アトロピン点眼は散瞳作用が非常に強く、持続も長いのが特徴です。

効果の持続時間(目安)
・大人:数日~1週間程度、ぼやけやまぶしさが続くこともある
・子ども:1~2週間程度続くことがあり、特に持続が長くなりやすい

※実際の持続時間は濃度や投与期間、個人差によって変わるため、正確な評価は眼科医の指示に従います。

注意点

  • まぶしさ(サングラス推奨)
  • 調節麻痺による「近くが見えにくい」
  • 特に閉塞隅角緑内障・その疑いがある場合は禁忌とされるため、眼科医の指示が必須

④ 有機リン中毒

有機リン中毒に関する詳細な治療方針は、厚生労働省研究班がまとめた以下の資料などを参照してください。

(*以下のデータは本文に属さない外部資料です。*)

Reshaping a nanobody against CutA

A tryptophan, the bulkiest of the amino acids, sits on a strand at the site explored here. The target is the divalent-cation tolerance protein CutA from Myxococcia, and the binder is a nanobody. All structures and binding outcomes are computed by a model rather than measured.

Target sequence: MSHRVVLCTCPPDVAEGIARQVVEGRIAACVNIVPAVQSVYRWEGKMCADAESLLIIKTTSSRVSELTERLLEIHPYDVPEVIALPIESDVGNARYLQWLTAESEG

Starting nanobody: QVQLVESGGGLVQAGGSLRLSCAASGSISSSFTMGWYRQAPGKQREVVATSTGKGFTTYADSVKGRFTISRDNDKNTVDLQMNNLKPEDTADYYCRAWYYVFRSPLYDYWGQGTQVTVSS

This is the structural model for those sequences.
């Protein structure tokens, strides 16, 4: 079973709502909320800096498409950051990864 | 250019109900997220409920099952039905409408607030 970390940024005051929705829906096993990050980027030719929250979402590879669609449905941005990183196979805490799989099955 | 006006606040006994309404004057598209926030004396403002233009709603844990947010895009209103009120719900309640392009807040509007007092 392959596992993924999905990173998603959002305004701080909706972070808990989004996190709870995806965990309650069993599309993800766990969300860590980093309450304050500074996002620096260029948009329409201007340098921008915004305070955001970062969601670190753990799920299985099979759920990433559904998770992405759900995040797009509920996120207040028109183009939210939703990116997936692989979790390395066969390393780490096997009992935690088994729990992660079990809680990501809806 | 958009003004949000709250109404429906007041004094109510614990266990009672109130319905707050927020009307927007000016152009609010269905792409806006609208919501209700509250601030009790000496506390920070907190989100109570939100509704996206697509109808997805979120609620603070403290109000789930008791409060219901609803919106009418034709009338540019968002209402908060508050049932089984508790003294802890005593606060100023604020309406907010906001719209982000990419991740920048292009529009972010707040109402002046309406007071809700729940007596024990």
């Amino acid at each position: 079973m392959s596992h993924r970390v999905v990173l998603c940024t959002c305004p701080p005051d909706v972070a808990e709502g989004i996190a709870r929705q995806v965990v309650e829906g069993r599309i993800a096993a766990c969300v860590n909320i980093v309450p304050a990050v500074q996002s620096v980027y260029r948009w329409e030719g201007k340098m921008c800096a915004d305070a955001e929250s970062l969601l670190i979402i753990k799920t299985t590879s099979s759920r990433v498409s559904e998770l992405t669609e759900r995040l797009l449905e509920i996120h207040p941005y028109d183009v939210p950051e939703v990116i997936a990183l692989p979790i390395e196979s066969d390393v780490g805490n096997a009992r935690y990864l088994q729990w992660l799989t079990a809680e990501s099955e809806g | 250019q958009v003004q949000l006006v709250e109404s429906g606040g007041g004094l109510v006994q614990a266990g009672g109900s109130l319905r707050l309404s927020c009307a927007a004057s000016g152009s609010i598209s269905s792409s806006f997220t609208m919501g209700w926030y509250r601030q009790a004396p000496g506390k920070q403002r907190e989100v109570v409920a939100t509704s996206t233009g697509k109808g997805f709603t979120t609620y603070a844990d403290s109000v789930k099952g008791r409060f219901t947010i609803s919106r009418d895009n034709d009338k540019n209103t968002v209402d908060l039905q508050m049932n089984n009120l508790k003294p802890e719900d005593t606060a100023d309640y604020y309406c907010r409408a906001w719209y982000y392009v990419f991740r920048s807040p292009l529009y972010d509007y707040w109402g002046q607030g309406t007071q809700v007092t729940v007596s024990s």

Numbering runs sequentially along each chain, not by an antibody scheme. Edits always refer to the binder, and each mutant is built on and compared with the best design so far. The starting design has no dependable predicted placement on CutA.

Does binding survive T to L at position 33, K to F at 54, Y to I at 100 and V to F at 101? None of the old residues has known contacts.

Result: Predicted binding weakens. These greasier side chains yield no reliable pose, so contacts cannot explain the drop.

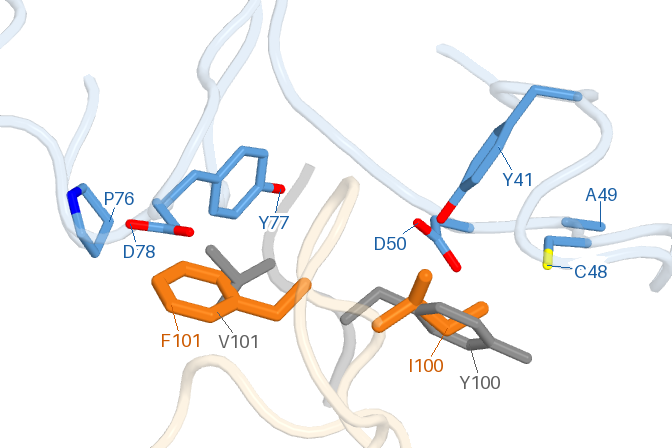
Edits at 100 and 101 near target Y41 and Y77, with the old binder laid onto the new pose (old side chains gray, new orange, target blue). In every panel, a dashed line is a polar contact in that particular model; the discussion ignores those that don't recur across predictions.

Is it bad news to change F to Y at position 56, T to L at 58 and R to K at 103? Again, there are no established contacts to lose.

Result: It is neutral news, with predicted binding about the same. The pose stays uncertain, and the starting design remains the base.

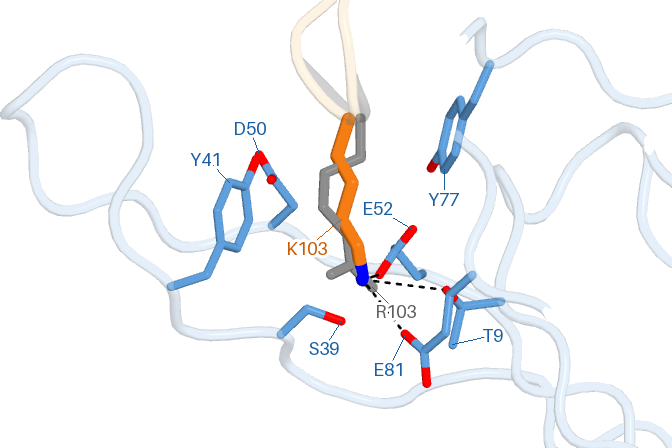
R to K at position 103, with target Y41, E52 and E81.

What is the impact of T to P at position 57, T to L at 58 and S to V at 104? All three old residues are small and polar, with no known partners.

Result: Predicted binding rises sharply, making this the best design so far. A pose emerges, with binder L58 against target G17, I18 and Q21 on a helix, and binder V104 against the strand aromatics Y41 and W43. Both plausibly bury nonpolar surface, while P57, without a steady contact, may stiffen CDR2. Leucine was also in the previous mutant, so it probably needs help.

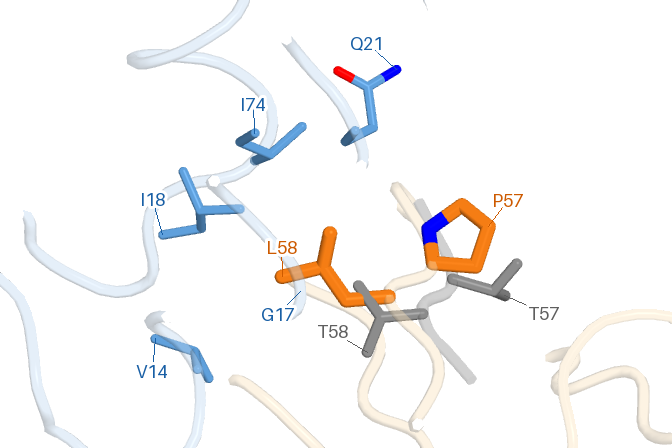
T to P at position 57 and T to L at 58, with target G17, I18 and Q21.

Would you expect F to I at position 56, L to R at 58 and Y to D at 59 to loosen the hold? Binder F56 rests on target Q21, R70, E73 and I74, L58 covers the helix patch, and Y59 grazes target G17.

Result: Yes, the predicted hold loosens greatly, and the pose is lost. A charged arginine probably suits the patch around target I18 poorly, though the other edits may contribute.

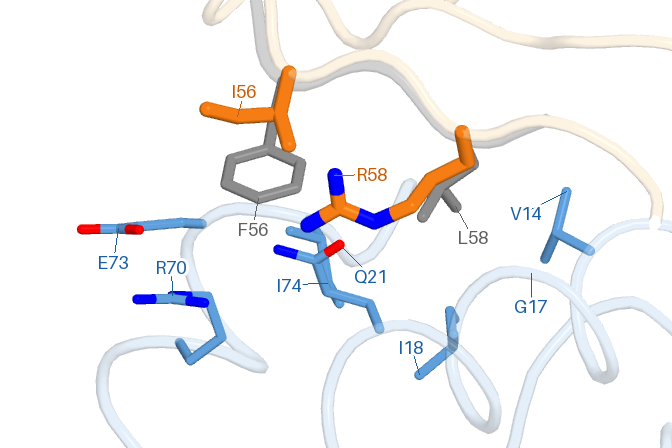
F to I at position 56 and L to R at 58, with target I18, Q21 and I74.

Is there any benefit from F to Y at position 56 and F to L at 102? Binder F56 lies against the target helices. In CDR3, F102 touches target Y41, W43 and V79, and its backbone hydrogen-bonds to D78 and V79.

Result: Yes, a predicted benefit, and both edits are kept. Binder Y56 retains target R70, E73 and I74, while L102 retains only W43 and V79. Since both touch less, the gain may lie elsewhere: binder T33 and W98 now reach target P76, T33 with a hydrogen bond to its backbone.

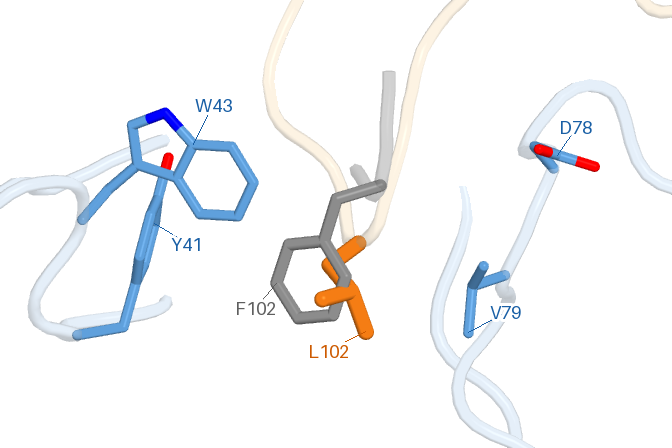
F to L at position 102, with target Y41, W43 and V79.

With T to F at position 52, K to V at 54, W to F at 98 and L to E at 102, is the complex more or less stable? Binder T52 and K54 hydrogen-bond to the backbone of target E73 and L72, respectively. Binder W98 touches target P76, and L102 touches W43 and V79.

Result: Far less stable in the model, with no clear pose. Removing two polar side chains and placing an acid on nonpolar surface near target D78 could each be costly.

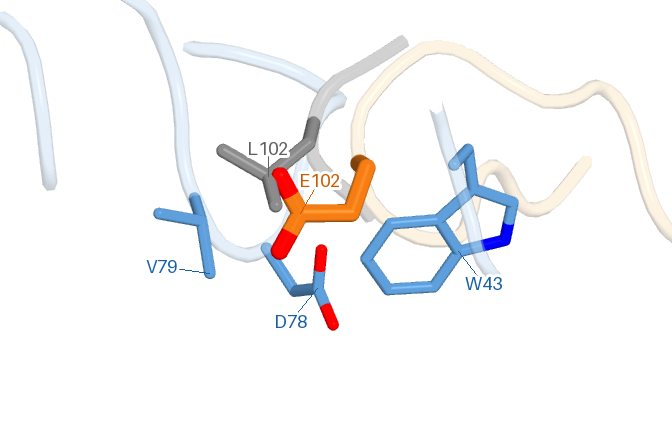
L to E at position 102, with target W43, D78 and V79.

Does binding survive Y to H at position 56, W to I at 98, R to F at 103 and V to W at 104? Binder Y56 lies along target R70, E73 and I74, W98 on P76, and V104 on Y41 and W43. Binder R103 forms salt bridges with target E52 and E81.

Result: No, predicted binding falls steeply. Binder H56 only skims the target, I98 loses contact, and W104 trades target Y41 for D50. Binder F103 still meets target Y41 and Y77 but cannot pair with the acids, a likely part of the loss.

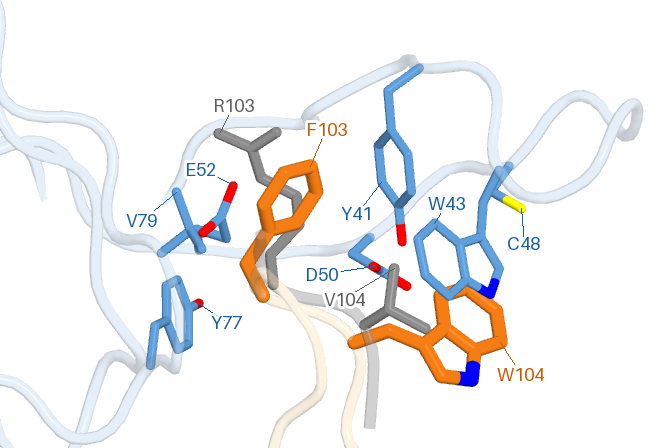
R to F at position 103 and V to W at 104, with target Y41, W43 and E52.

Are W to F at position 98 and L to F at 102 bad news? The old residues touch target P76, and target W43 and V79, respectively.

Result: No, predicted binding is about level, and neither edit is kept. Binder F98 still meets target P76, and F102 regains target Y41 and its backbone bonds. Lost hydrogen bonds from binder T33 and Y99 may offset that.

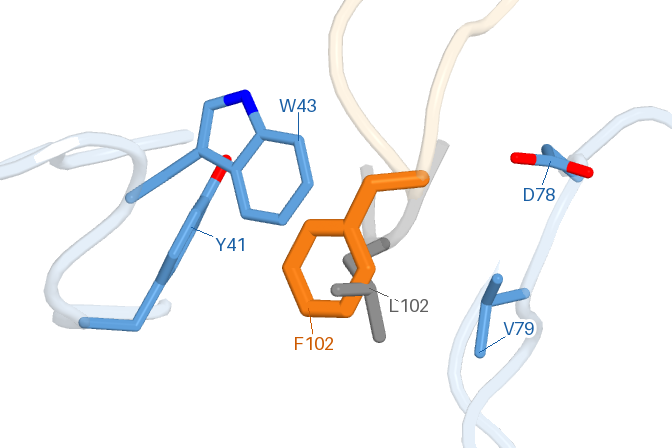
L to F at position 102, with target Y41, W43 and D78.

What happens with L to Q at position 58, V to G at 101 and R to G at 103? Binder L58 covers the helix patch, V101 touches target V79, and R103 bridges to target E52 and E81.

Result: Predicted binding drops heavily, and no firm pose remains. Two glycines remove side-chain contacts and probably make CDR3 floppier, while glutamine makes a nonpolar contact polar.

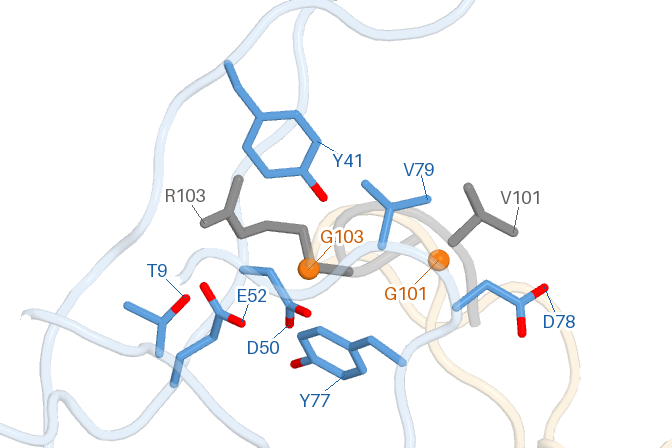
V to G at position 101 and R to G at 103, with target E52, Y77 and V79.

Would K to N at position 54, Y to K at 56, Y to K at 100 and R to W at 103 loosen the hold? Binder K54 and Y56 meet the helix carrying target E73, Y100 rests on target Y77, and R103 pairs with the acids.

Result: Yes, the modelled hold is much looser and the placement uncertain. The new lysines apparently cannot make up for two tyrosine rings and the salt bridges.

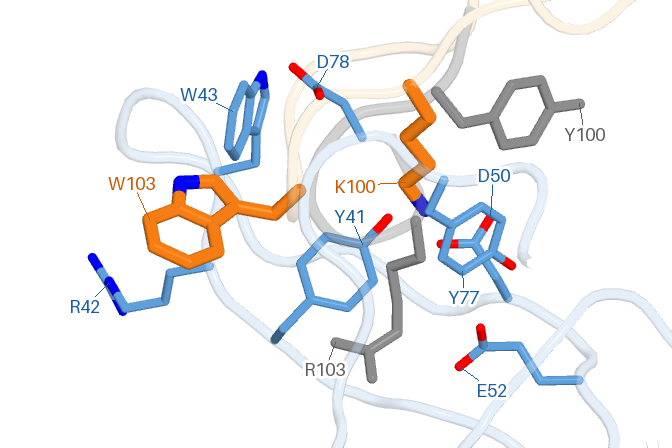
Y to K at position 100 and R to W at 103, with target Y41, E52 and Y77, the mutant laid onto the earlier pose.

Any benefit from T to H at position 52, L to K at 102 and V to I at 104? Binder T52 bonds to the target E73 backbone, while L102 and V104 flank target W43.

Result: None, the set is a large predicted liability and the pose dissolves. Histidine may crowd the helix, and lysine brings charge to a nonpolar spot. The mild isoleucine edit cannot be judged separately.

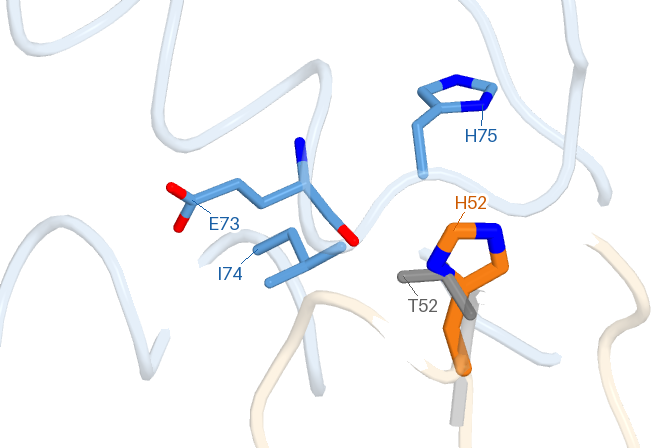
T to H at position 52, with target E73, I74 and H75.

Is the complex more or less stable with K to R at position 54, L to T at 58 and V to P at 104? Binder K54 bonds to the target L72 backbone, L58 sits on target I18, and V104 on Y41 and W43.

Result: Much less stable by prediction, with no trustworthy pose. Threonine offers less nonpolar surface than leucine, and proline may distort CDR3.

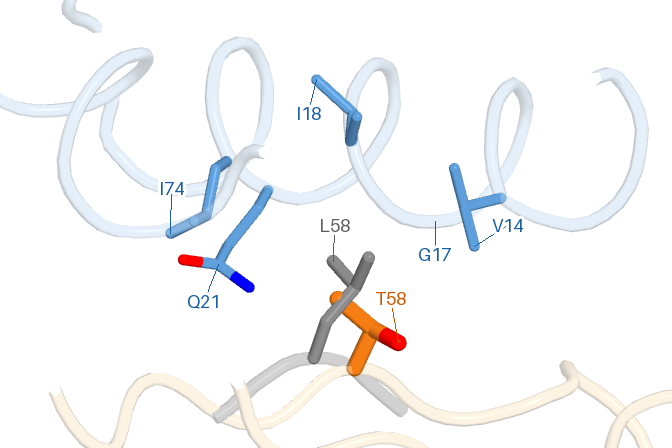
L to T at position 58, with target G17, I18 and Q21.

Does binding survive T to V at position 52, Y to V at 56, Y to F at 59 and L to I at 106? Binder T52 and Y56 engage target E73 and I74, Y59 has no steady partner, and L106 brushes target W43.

有機リン剤 詳細版 Ver.1.12_b(厚労科研・日本中毒学会)

症状の例

  • 縮瞳
  • 気道分泌過多
  • 徐脈
  • 呼吸困難

効果判定

  • 気道分泌の減少
  • 心拍数改善
  • 縮瞳の改善(遅れることもあり)

副作用と注意が必要な患者

主な副作用

  • 口渇
  • 便秘
  • 排尿困難
  • 散瞳・ピントが合いにくい
  • 頻脈
  • 高齢者のせん妄

注意が必要な患者

  • 高齢者(せん妄・転倒リスク)
  • 前立腺肥大(尿閉の可能性)
  • 緑内障

禁忌(PMDA 添付文書より)
閉塞隅角緑内障

PMDA検索ページ

看護師が押さえておきたい観察ポイント

徐脈で使用したとき

  • HR 上昇の有無
  • 血圧・意識レベル
  • 不整脈
  • 胸痛の訴え

散瞳後

  • まぶしさへの過敏
  • 歩行時のふらつき
  • 視界不良

麻酔前投薬

  • 喉の乾燥
  • 気道分泌の変化
  • 脈拍・血圧の変動

他の抗コリン薬との違い

  • アトロピン:心拍上昇・分泌抑制が強い
  • スコポラミン:嘔気軽減・鎮静に使われやすい

よくある質問(Q&A)

Q. 心停止にアトロピンは使う?
A. 2020年JRCガイドラインでは routine 使用は推奨されていません。

Q. 散瞳はどれくらい続く?
A. 大人で12〜24時間、子どもは24時間以上のことがあります。

Q. 効かない徐脈は?
A. 高度房室ブロックなど、そもそも反応が出ない病態があります。

まとめ

アトロピンは徐脈、迷走神経反射、散瞳、麻酔前投薬、有機リン中毒など、看護師の現場で幅広く使われる薬です。

この記事では、作用のイメージや観察ポイントなど、看護師が「思い出したい部分」に特化して解説しました。

さらに詳しい情報や投与量については、必ず公的ソース(PMDA・JRC・厚労省)を確認してください。